Wrzesień – starałam się nie szaleć kosmetycznie, a wyszło jak zawsze…
Przede wszystkim skusiły mnie azjatyckie kosmetyki Skin79, a raczej promocje w sklepie on-line ich polskiego dystrybutora. Zakupy robiłam tam 2 razy, stąd spora ilość próbek. Kupiłam w końcu to, na czym mi od jakiegoś czas zależało tzn. sporą ilość masek i puder kompaktowy (pianka oczyszczająca też była gratis).

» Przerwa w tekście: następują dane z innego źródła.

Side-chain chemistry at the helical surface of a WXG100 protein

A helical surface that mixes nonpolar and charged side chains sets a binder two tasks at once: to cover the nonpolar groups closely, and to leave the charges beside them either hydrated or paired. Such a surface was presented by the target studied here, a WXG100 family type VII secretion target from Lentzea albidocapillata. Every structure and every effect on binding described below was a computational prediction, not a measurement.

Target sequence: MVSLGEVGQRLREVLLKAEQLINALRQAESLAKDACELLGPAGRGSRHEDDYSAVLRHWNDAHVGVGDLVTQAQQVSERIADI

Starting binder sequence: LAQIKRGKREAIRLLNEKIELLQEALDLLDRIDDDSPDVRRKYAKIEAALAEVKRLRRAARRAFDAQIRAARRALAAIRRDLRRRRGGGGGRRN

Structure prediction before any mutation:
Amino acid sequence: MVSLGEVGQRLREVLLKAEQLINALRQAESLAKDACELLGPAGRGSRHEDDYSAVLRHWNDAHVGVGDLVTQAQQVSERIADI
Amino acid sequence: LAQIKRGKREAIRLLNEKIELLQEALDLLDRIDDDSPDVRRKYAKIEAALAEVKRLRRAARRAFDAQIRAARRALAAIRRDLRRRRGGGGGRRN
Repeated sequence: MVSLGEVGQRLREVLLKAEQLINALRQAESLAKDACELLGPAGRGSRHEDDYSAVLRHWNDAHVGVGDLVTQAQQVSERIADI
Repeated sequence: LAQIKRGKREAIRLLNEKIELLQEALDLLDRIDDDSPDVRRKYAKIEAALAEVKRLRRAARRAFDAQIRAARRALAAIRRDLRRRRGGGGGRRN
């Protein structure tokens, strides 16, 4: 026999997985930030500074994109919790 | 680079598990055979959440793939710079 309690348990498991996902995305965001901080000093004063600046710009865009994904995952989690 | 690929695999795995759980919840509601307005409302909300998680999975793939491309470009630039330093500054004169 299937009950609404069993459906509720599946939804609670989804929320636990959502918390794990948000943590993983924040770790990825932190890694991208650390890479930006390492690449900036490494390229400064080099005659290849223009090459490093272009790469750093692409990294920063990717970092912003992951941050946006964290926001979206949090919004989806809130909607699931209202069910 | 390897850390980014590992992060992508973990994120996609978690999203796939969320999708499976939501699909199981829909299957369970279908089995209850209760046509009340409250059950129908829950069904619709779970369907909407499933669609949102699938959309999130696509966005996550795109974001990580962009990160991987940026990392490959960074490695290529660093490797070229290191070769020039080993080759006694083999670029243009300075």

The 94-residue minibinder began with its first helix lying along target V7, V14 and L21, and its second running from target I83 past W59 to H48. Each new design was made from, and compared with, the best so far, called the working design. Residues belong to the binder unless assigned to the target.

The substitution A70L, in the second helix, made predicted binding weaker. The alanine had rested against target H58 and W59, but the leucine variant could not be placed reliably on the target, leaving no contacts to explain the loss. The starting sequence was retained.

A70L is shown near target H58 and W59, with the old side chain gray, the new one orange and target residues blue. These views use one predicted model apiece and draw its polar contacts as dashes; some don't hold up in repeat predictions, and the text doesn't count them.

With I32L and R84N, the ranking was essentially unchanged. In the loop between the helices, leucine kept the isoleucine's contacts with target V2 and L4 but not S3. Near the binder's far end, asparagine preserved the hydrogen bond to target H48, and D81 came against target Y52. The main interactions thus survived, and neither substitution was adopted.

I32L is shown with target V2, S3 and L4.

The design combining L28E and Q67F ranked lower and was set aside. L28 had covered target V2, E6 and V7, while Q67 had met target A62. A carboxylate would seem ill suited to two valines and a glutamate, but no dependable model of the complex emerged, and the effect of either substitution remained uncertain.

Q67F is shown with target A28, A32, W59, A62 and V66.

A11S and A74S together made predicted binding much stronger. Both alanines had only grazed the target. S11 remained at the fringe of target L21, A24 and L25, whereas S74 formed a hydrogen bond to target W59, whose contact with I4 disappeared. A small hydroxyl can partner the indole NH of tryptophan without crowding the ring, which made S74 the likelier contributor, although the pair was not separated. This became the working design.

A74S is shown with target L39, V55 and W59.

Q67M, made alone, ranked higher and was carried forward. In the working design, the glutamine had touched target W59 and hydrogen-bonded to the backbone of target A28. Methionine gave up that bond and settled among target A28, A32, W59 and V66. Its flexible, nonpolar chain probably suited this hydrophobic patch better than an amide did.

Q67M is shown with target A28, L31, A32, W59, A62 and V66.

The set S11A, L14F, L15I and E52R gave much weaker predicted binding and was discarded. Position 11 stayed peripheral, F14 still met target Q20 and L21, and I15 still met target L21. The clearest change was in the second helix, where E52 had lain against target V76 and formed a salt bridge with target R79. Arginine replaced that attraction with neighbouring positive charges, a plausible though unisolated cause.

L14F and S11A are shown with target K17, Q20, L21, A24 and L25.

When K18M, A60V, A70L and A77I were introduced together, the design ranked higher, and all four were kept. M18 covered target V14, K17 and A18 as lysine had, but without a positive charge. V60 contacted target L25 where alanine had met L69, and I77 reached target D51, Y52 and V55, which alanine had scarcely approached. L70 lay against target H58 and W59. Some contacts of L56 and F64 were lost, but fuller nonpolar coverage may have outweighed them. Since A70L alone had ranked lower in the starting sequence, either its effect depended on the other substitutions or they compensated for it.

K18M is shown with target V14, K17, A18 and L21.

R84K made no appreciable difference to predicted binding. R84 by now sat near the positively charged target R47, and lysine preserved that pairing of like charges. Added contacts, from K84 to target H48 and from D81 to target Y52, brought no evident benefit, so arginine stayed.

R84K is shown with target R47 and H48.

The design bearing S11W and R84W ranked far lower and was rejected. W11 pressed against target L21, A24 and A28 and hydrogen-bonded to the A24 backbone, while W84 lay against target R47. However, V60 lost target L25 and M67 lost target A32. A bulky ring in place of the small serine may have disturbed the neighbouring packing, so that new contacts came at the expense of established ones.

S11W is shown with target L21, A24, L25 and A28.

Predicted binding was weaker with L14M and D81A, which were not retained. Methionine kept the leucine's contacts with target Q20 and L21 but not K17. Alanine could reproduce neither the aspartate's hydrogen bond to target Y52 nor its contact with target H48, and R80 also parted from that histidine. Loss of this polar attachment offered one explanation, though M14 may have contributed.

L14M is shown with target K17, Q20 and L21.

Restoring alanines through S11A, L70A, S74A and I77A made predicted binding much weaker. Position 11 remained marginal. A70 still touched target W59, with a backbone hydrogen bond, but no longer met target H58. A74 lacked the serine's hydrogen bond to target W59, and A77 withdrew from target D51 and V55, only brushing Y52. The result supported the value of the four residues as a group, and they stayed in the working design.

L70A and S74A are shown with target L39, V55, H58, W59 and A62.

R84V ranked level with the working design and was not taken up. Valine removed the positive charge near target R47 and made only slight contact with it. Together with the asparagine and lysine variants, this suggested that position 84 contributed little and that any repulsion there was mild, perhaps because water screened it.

Mimo zarzekania się, że tym razem nie, nabyłam też (w drugiej turze sprzedaży) specjalną wersję JOY box XL. Do podstawy dobrałam sobie dwufazowy olejek do ciała Evrēee, miniaturę maseczki do twarzy BeeYes i płatki kolagenowe Beauty Face.
Do testów otrzymałam krem do twarzy na noc i balsam do ciała Biolaven wraz ze sporą ilością próbek.
Co nieco dokupiłam i wygrałam (szczególnie ta Bioderma mnie cieszy).
I teraz pytanie: o czym chciałybyście przeczytać dłuższą recenzję? O kosmetykach Biolaven na pewno będzie. Co jeszcze?